Activity — In the entries that follow, find the line containing "Colleague: Far looser, by"; from there, copy every line exactly through the line containing "Y51W and I54V".

Items from a dataset:
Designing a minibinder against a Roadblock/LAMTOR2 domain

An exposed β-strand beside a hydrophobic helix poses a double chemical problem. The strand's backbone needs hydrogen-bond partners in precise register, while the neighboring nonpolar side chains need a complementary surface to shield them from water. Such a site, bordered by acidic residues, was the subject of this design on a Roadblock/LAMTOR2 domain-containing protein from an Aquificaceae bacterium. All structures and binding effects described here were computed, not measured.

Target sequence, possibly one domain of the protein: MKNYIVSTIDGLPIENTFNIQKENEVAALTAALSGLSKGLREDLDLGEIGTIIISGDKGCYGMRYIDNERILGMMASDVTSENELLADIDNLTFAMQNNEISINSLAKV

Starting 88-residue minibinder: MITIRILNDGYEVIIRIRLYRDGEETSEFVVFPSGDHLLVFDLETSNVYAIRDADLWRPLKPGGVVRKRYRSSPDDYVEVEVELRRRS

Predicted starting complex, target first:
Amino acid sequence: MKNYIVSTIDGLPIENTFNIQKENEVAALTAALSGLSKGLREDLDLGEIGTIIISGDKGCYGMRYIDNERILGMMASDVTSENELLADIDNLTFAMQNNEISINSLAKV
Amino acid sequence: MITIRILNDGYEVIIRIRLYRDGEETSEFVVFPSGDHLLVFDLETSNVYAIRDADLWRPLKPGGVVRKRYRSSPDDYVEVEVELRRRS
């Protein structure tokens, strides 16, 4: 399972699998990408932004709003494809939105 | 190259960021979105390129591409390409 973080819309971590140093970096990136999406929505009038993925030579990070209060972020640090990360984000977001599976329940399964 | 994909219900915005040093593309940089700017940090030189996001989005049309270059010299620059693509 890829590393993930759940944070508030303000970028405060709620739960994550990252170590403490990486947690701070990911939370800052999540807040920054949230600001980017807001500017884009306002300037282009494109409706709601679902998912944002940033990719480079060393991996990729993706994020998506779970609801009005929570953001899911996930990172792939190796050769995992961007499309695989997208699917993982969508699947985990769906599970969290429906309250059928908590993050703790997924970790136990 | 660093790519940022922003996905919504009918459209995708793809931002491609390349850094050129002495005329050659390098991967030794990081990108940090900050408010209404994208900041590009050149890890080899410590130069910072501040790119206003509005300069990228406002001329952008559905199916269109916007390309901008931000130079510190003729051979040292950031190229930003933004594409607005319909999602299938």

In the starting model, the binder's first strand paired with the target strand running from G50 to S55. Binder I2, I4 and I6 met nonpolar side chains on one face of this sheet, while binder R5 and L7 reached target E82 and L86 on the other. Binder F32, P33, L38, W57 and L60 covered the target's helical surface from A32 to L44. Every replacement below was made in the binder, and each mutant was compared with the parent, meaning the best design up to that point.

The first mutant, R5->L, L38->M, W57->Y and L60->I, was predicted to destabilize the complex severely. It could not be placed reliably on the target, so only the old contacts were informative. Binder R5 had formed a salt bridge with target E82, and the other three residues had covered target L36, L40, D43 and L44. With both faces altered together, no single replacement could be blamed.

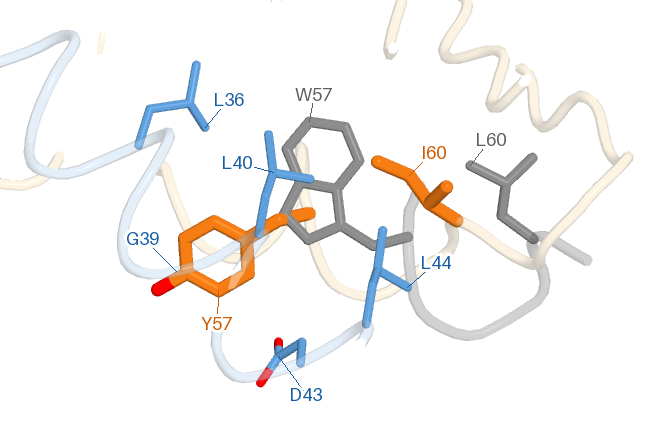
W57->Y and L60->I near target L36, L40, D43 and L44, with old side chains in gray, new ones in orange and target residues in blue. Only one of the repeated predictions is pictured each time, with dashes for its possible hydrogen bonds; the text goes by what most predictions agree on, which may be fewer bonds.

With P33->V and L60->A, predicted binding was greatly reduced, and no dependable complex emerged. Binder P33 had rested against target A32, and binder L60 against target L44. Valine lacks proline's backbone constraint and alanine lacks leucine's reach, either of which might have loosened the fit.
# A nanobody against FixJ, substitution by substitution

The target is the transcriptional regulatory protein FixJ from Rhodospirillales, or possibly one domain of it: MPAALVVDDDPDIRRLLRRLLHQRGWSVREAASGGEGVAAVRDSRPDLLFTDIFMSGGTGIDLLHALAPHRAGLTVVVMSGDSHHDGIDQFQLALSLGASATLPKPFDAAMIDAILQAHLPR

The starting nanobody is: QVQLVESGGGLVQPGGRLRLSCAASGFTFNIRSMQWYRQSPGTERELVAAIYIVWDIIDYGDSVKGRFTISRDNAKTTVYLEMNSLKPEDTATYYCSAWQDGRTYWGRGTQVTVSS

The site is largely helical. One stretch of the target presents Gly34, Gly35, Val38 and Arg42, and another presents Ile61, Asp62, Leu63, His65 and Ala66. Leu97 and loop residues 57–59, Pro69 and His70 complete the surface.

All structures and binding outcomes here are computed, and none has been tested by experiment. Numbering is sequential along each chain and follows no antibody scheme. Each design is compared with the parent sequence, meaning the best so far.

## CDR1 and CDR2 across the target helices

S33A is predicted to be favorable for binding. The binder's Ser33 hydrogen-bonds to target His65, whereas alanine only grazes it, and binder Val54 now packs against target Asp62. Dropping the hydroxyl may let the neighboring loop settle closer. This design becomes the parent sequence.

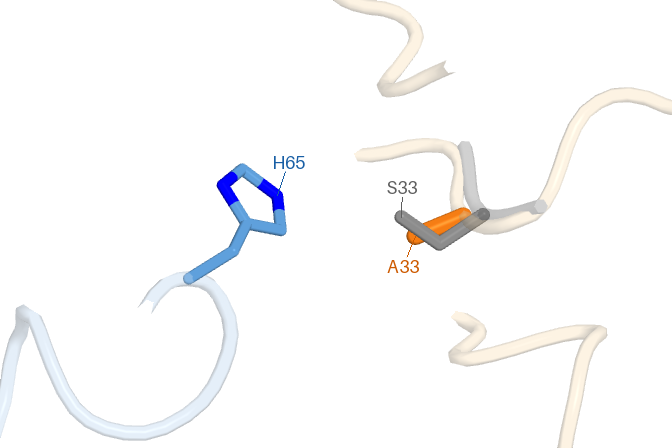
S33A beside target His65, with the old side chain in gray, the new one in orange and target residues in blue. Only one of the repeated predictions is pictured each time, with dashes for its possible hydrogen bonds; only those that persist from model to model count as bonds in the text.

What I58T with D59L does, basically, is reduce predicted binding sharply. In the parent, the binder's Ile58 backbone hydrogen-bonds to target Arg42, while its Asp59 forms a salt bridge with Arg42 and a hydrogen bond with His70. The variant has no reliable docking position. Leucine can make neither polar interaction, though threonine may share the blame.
---
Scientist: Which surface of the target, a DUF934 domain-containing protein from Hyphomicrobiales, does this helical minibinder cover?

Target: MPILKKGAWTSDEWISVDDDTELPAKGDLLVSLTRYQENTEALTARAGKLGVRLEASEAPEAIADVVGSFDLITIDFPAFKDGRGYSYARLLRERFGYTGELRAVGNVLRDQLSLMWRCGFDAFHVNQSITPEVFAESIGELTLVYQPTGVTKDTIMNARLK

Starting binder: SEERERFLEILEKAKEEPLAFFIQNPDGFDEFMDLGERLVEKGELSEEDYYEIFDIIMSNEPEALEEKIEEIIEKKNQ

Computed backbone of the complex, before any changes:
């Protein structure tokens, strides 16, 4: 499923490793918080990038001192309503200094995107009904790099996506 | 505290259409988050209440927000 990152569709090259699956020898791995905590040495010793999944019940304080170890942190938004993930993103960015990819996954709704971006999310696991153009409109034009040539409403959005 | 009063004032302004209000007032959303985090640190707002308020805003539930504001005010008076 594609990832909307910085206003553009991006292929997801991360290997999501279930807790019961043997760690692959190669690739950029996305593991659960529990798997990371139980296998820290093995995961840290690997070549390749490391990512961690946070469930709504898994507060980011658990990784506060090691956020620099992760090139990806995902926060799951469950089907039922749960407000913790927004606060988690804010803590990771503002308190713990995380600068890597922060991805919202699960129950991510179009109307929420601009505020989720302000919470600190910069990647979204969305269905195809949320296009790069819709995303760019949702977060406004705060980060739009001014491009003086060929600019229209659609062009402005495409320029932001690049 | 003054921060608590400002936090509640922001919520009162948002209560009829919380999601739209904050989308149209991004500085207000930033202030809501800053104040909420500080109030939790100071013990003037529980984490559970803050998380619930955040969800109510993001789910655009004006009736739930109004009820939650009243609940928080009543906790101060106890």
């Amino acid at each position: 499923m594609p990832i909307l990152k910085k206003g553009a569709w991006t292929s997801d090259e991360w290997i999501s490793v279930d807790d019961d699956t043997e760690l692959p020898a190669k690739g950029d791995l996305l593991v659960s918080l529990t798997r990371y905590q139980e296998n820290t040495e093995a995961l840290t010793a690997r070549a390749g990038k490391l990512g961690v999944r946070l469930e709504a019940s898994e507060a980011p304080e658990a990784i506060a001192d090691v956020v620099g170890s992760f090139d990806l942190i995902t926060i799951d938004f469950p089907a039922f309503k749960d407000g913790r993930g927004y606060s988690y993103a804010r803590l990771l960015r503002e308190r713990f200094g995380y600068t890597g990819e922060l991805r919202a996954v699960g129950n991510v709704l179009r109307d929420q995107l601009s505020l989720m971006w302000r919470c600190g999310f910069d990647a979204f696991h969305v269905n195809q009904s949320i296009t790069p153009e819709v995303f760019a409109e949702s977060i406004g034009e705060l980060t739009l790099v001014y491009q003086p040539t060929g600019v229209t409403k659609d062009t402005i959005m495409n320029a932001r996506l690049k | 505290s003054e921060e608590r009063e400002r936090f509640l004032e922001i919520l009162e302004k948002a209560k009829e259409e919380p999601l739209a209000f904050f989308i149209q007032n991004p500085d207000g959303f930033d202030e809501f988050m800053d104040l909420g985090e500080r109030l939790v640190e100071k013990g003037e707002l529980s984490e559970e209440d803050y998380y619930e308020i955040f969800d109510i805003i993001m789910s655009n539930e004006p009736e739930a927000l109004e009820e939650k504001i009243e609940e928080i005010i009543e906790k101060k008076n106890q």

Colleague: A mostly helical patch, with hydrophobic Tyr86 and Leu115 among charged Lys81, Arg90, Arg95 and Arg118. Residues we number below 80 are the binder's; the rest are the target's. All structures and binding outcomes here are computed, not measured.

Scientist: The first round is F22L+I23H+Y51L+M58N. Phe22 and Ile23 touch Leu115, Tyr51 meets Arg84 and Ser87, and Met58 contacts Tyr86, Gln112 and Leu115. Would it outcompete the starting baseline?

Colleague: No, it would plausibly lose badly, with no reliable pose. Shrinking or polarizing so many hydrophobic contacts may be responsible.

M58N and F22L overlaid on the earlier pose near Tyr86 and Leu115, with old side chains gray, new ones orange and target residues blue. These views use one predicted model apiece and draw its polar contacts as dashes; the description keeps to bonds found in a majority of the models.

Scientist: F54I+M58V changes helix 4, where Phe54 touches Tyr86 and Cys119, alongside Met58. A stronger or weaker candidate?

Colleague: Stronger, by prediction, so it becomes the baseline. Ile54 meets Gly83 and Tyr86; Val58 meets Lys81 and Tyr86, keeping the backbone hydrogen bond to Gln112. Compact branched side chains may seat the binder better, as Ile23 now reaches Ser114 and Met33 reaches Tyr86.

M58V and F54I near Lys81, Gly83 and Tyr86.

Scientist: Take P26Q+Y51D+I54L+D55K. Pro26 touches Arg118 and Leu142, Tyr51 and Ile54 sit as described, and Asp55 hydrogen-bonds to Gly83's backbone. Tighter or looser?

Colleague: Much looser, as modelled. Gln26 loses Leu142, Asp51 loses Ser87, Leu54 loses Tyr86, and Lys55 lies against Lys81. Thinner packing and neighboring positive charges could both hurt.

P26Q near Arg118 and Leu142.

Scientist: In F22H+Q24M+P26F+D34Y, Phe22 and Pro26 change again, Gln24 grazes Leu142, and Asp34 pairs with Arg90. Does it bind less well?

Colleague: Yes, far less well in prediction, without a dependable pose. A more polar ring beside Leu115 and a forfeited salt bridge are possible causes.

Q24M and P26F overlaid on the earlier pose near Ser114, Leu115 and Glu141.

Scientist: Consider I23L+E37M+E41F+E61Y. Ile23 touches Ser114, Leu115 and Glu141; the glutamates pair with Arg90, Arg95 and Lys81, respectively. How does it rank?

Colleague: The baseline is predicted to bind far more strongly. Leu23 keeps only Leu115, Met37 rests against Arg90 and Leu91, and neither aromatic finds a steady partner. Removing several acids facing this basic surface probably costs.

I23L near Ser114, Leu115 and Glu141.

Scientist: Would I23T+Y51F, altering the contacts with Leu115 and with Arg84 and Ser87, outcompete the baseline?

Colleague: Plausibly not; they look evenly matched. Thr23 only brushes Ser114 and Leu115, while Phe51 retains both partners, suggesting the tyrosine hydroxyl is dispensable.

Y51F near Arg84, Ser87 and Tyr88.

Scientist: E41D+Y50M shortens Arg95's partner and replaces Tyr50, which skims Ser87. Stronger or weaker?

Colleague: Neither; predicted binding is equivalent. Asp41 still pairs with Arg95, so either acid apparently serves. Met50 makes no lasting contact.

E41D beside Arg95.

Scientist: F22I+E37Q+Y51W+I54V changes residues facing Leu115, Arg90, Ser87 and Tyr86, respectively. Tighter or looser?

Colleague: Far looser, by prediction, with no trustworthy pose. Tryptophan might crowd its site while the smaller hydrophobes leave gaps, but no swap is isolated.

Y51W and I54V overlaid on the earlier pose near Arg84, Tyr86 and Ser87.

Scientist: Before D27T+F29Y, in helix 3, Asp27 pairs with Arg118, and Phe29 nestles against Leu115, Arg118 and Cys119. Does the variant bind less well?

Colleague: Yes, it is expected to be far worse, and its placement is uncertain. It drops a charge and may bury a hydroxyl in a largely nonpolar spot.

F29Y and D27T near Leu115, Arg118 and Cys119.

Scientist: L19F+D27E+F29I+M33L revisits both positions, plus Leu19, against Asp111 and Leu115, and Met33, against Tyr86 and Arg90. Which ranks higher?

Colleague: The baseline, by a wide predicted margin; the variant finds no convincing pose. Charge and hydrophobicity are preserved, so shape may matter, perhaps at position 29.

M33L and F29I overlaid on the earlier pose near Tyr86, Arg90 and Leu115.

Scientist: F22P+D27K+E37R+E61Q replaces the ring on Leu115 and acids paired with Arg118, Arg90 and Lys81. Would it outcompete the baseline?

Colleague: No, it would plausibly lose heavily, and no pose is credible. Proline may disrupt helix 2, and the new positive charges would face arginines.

The answer —
Colleague: Far looser, by prediction, with no trustworthy pose. Tryptophan might crowd its site while the smaller hydrophobes leave gaps, but no swap is isolated.

Y51W and I54V overlaid on the earlier pose near Arg84, Tyr86 and Ser87.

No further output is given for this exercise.